Could you return the data that follows exactly, minus the images?
——————————
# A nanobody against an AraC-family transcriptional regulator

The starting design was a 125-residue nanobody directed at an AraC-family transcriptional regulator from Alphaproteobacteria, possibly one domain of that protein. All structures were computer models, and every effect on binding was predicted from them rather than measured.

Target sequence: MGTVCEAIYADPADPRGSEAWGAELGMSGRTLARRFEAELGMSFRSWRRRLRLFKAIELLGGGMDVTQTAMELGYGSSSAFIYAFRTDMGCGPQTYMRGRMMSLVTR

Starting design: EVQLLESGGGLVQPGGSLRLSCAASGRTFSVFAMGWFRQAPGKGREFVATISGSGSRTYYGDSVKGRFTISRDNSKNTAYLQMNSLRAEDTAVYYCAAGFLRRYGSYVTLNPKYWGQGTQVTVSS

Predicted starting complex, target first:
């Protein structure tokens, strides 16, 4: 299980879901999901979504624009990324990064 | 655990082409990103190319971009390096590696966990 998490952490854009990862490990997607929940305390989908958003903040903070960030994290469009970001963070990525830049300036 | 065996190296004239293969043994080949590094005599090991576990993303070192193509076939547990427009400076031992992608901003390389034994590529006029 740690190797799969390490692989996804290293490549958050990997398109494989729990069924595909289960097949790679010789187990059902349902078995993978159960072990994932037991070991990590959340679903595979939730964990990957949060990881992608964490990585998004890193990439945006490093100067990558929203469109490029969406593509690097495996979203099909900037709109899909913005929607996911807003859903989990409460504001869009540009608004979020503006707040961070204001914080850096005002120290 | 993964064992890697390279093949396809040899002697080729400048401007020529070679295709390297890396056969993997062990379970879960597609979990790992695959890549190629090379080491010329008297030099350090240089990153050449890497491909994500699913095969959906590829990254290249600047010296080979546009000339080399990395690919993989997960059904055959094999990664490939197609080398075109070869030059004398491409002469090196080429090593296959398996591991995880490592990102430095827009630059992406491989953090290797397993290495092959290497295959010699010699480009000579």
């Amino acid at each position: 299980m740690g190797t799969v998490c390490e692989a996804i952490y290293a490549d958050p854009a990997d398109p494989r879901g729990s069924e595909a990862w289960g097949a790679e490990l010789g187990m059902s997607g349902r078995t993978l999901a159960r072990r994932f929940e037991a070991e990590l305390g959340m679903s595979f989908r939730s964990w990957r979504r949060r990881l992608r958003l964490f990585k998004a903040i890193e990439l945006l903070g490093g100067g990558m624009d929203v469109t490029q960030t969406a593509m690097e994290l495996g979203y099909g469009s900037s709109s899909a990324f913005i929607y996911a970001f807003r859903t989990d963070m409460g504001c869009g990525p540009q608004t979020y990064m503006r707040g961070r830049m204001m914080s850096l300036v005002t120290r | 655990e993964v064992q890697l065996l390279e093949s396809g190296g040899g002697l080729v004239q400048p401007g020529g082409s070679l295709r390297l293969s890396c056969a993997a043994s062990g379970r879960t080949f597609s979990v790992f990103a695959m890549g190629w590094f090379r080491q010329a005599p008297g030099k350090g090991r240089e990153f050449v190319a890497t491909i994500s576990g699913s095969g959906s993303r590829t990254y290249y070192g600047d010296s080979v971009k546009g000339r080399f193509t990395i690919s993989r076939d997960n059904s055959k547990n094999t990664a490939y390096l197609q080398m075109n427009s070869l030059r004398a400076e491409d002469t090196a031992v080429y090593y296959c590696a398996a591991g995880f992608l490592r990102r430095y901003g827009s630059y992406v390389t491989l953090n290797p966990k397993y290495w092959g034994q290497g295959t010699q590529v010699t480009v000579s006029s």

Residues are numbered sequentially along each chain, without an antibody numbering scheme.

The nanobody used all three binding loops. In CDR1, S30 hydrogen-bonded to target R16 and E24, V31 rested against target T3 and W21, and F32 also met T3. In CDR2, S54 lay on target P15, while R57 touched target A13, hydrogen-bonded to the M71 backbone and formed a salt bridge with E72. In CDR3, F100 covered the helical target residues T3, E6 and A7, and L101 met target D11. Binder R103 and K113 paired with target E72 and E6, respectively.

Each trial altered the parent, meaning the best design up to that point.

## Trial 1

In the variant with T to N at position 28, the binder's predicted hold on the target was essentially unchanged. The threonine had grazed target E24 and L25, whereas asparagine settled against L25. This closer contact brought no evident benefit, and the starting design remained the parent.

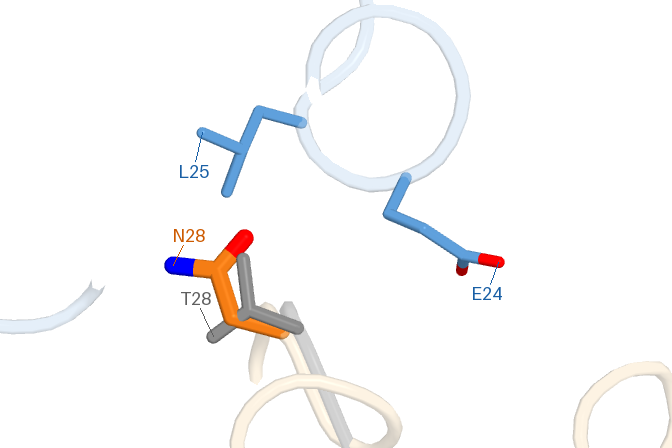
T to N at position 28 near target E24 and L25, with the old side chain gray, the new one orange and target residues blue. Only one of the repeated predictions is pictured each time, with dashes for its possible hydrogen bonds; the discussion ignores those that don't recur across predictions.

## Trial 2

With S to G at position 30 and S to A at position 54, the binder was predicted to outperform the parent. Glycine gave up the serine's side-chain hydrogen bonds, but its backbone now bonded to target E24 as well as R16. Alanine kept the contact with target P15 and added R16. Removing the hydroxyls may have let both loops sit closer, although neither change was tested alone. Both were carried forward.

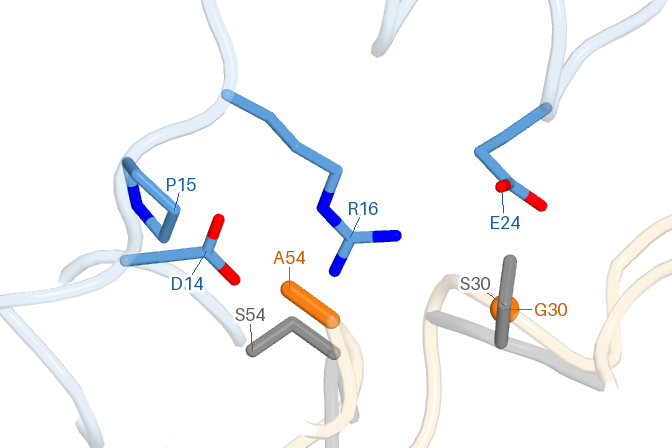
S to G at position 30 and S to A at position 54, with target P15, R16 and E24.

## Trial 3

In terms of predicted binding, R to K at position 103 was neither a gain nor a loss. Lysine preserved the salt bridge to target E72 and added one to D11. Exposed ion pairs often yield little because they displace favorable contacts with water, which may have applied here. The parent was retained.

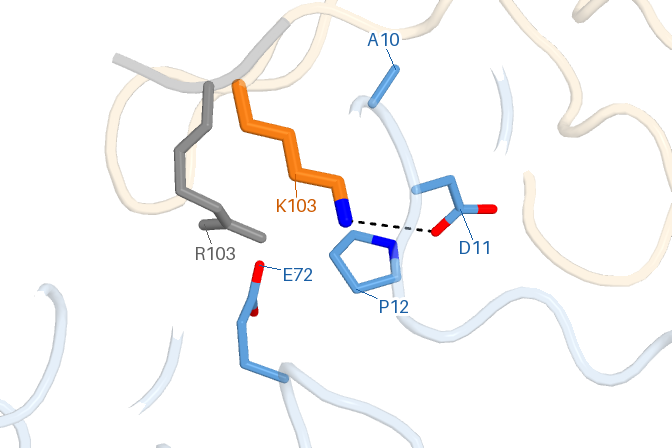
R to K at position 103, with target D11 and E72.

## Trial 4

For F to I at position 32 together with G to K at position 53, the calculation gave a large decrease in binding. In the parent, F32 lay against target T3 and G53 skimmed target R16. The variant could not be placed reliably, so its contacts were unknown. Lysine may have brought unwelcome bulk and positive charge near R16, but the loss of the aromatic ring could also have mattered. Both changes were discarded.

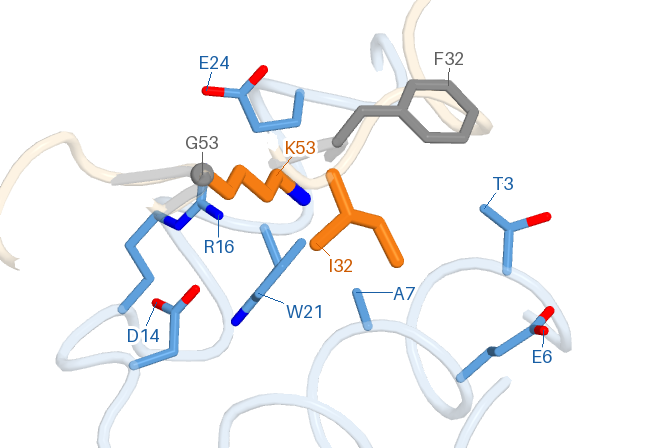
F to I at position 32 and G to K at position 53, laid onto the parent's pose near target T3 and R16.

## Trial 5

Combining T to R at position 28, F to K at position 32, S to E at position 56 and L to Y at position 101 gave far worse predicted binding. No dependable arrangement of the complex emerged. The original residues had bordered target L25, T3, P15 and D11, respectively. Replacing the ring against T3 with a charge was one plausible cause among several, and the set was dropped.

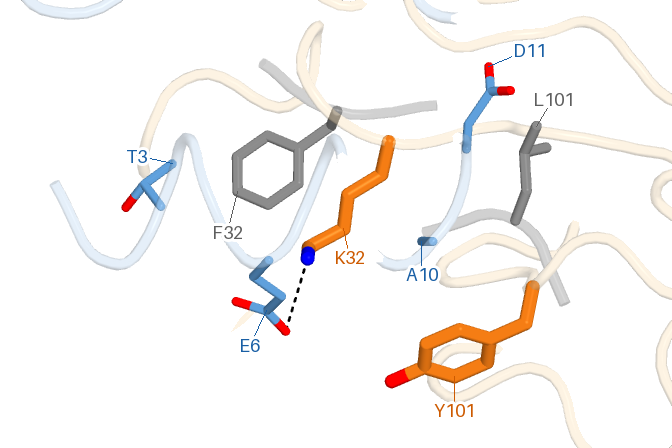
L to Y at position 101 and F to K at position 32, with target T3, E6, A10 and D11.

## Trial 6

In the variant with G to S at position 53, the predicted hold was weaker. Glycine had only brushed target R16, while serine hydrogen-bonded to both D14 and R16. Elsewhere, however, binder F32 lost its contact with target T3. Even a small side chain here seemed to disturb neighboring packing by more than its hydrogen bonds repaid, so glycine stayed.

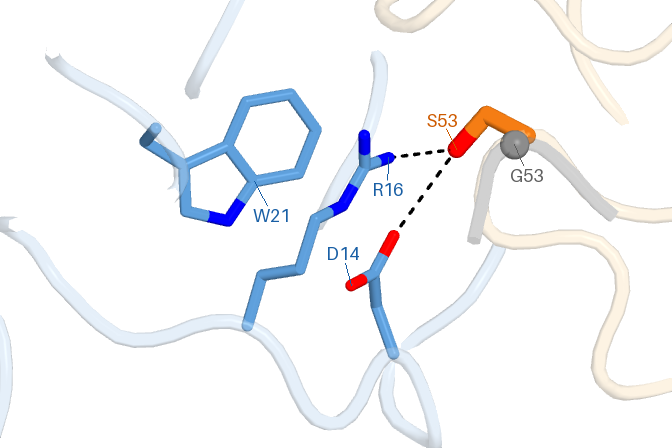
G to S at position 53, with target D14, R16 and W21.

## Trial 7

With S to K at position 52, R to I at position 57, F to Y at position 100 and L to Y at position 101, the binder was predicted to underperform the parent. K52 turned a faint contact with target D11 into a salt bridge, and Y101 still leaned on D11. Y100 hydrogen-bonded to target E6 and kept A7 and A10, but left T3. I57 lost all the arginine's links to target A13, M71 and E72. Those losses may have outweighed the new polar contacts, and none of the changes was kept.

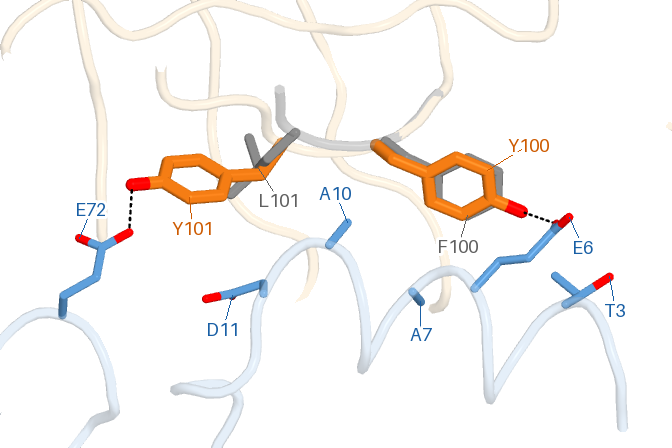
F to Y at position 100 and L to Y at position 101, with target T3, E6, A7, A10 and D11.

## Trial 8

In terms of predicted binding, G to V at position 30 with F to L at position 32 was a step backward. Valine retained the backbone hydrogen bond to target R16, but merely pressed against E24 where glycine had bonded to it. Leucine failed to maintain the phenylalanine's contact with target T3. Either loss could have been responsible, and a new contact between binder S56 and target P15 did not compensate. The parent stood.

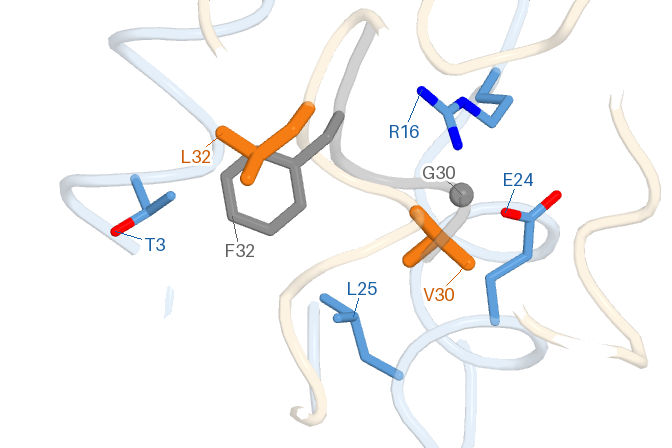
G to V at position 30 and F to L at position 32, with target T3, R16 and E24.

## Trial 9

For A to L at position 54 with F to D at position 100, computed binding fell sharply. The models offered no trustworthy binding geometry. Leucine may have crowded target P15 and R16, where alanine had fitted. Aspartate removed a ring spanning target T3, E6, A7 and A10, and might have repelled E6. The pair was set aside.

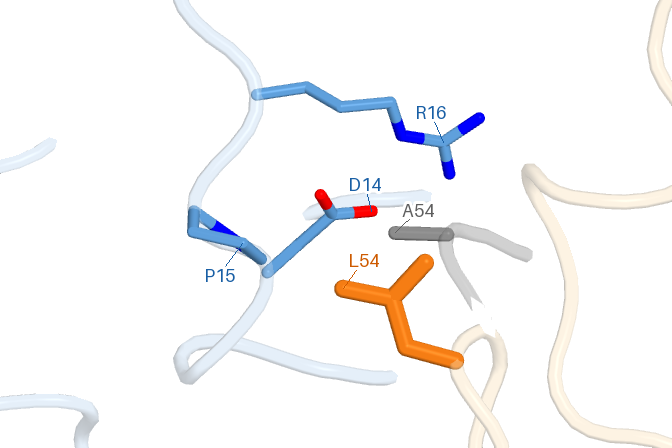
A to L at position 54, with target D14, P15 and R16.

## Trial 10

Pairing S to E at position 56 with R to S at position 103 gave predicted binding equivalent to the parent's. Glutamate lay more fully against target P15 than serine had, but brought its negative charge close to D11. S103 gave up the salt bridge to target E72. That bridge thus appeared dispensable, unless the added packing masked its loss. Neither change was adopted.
——————————
> _THE ANSWER_:
# A nanobody against an AraC-family transcriptional regulator

The starting design was a 125-residue nanobody directed at an AraC-family transcriptional regulator from Alphaproteobacteria, possibly one domain of that protein. All structures were computer models, and every effect on binding was predicted from them rather than measured.

Target sequence: MGTVCEAIYADPADPRGSEAWGAELGMSGRTLARRFEAELGMSFRSWRRRLRLFKAIELLGGGMDVTQTAMELGYGSSSAFIYAFRTDMGCGPQTYMRGRMMSLVTR

Starting design: EVQLLESGGGLVQPGGSLRLSCAASGRTFSVFAMGWFRQAPGKGREFVATISGSGSRTYYGDSVKGRFTISRDNSKNTAYLQMNSLRAEDTAVYYCAAGFLRRYGSYVTLNPKYWGQGTQVTVSS

Predicted starting complex, target first:
């Protein structure tokens, strides 16, 4: 299980879901999901979504624009990324990064 | 655990082409990103190319971009390096590696966990 998490952490854009990862490990997607929940305390989908958003903040903070960030994290469009970001963070990525830049300036 | 065996190296004239293969043994080949590094005599090991576990993303070192193509076939547990427009400076031992992608901003390389034994590529006029 740690190797799969390490692989996804290293490549958050990997398109494989729990069924595909289960097949790679010789187990059902349902078995993978159960072990994932037991070991990590959340679903595979939730964990990957949060990881992608964490990585998004890193990439945006490093100067990558929203469109490029969406593509690097495996979203099909900037709109899909913005929607996911807003859903989990409460504001869009540009608004979020503006707040961070204001914080850096005002120290 | 993964064992890697390279093949396809040899002697080729400048401007020529070679295709390297890396056969993997062990379970879960597609979990790992695959890549190629090379080491010329008297030099350090240089990153050449890497491909994500699913095969959906590829990254290249600047010296080979546009000339080399990395690919993989997960059904055959094999990664490939197609080398075109070869030059004398491409002469090196080429090593296959398996591991995880490592990102430095827009630059992406491989953090290797397993290495092959290497295959010699010699480009000579």
């Amino acid at each position: 299980m740690g190797t799969v998490c390490e692989a996804i952490y290293a490549d958050p854009a990997d398109p494989r879901g729990s069924e595909a990862w289960g097949a790679e490990l010789g187990m059902s997607g349902r078995t993978l999901a159960r072990r994932f929940e037991a070991e990590l305390g959340m679903s595979f989908r939730s964990w990957r979504r949060r990881l992608r958003l964490f990585k998004a903040i890193e990439l945006l903070g490093g100067g990558m624009d929203v469109t490029q960030t969406a593509m690097e994290l495996g979203y099909g469009s900037s709109s899909a990324f913005i929607y996911a970001f807003r859903t989990d963070m409460g504001c869009g990525p540009q608004t979020y990064m503006r707040g961070r830049m204001m914080s850096l300036v005002t120290r | 655990e993964v064992q890697l065996l390279e093949s396809g190296g040899g002697l080729v004239q400048p401007g020529g082409s070679l295709r390297l293969s890396c056969a993997a043994s062990g379970r879960t080949f597609s979990v790992f990103a695959m890549g190629w590094f090379r080491q010329a005599p008297g030099k350090g090991r240089e990153f050449v190319a890497t491909i994500s576990g699913s095969g959906s993303r590829t990254y290249y070192g600047d010296s080979v971009k546009g000339r080399f193509t990395i690919s993989r076939d997960n059904s055959k547990n094999t990664a490939y390096l197609q080398m075109n427009s070869l030059r004398a400076e491409d002469t090196a031992v080429y090593y296959c590696a398996a591991g995880f992608l490592r990102r430095y901003g827009s630059y992406v390389t491989l953090n290797p966990k397993y290495w092959g034994q290497g295959t010699q590529v010699t480009v000579s006029s």

Residues are numbered sequentially along each chain, without an antibody numbering scheme.

The nanobody used all three binding loops. In CDR1, S30 hydrogen-bonded to target R16 and E24, V31 rested against target T3 and W21, and F32 also met T3. In CDR2, S54 lay on target P15, while R57 touched target A13, hydrogen-bonded to the M71 backbone and formed a salt bridge with E72. In CDR3, F100 covered the helical target residues T3, E6 and A7, and L101 met target D11. Binder R103 and K113 paired with target E72 and E6, respectively.

Each trial altered the parent, meaning the best design up to that point.

## Trial 1

In the variant with T to N at position 28, the binder's predicted hold on the target was essentially unchanged. The threonine had grazed target E24 and L25, whereas asparagine settled against L25. This closer contact brought no evident benefit, and the starting design remained the parent.

T to N at position 28 near target E24 and L25, with the old side chain gray, the new one orange and target residues blue. Only one of the repeated predictions is pictured each time, with dashes for its possible hydrogen bonds; the discussion ignores those that don't recur across predictions.

## Trial 2

With S to G at position 30 and S to A at position 54, the binder was predicted to outperform the parent. Glycine gave up the serine's side-chain hydrogen bonds, but its backbone now bonded to target E24 as well as R16. Alanine kept the contact with target P15 and added R16. Removing the hydroxyls may have let both loops sit closer, although neither change was tested alone. Both were carried forward.

S to G at position 30 and S to A at position 54, with target P15, R16 and E24.

## Trial 3

In terms of predicted binding, R to K at position 103 was neither a gain nor a loss. Lysine preserved the salt bridge to target E72 and added one to D11. Exposed ion pairs often yield little because they displace favorable contacts with water, which may have applied here. The parent was retained.

R to K at position 103, with target D11 and E72.

## Trial 4

For F to I at position 32 together with G to K at position 53, the calculation gave a large decrease in binding. In the parent, F32 lay against target T3 and G53 skimmed target R16. The variant could not be placed reliably, so its contacts were unknown. Lysine may have brought unwelcome bulk and positive charge near R16, but the loss of the aromatic ring could also have mattered. Both changes were discarded.

F to I at position 32 and G to K at position 53, laid onto the parent's pose near target T3 and R16.

## Trial 5

Combining T to R at position 28, F to K at position 32, S to E at position 56 and L to Y at position 101 gave far worse predicted binding. No dependable arrangement of the complex emerged. The original residues had bordered target L25, T3, P15 and D11, respectively. Replacing the ring against T3 with a charge was one plausible cause among several, and the set was dropped.

L to Y at position 101 and F to K at position 32, with target T3, E6, A10 and D11.

## Trial 6

In the variant with G to S at position 53, the predicted hold was weaker. Glycine had only brushed target R16, while serine hydrogen-bonded to both D14 and R16. Elsewhere, however, binder F32 lost its contact with target T3. Even a small side chain here seemed to disturb neighboring packing by more than its hydrogen bonds repaid, so glycine stayed.

G to S at position 53, with target D14, R16 and W21.

## Trial 7

With S to K at position 52, R to I at position 57, F to Y at position 100 and L to Y at position 101, the binder was predicted to underperform the parent. K52 turned a faint contact with target D11 into a salt bridge, and Y101 still leaned on D11. Y100 hydrogen-bonded to target E6 and kept A7 and A10, but left T3. I57 lost all the arginine's links to target A13, M71 and E72. Those losses may have outweighed the new polar contacts, and none of the changes was kept.

F to Y at position 100 and L to Y at position 101, with target T3, E6, A7, A10 and D11.

## Trial 8

In terms of predicted binding, G to V at position 30 with F to L at position 32 was a step backward. Valine retained the backbone hydrogen bond to target R16, but merely pressed against E24 where glycine had bonded to it. Leucine failed to maintain the phenylalanine's contact with target T3. Either loss could have been responsible, and a new contact between binder S56 and target P15 did not compensate. The parent stood.

G to V at position 30 and F to L at position 32, with target T3, R16 and E24.

## Trial 9

For A to L at position 54 with F to D at position 100, computed binding fell sharply. The models offered no trustworthy binding geometry. Leucine may have crowded target P15 and R16, where alanine had fitted. Aspartate removed a ring spanning target T3, E6, A7 and A10, and might have repelled E6. The pair was set aside.

A to L at position 54, with target D14, P15 and R16.

## Trial 10

Pairing S to E at position 56 with R to S at position 103 gave predicted binding equivalent to the parent's. Glutamate lay more fully against target P15 than serine had, but brought its negative charge close to D11. S103 gave up the salt bridge to target E72. That bridge thus appeared dispensable, unless the added packing masked its loss. Neither change was adopted.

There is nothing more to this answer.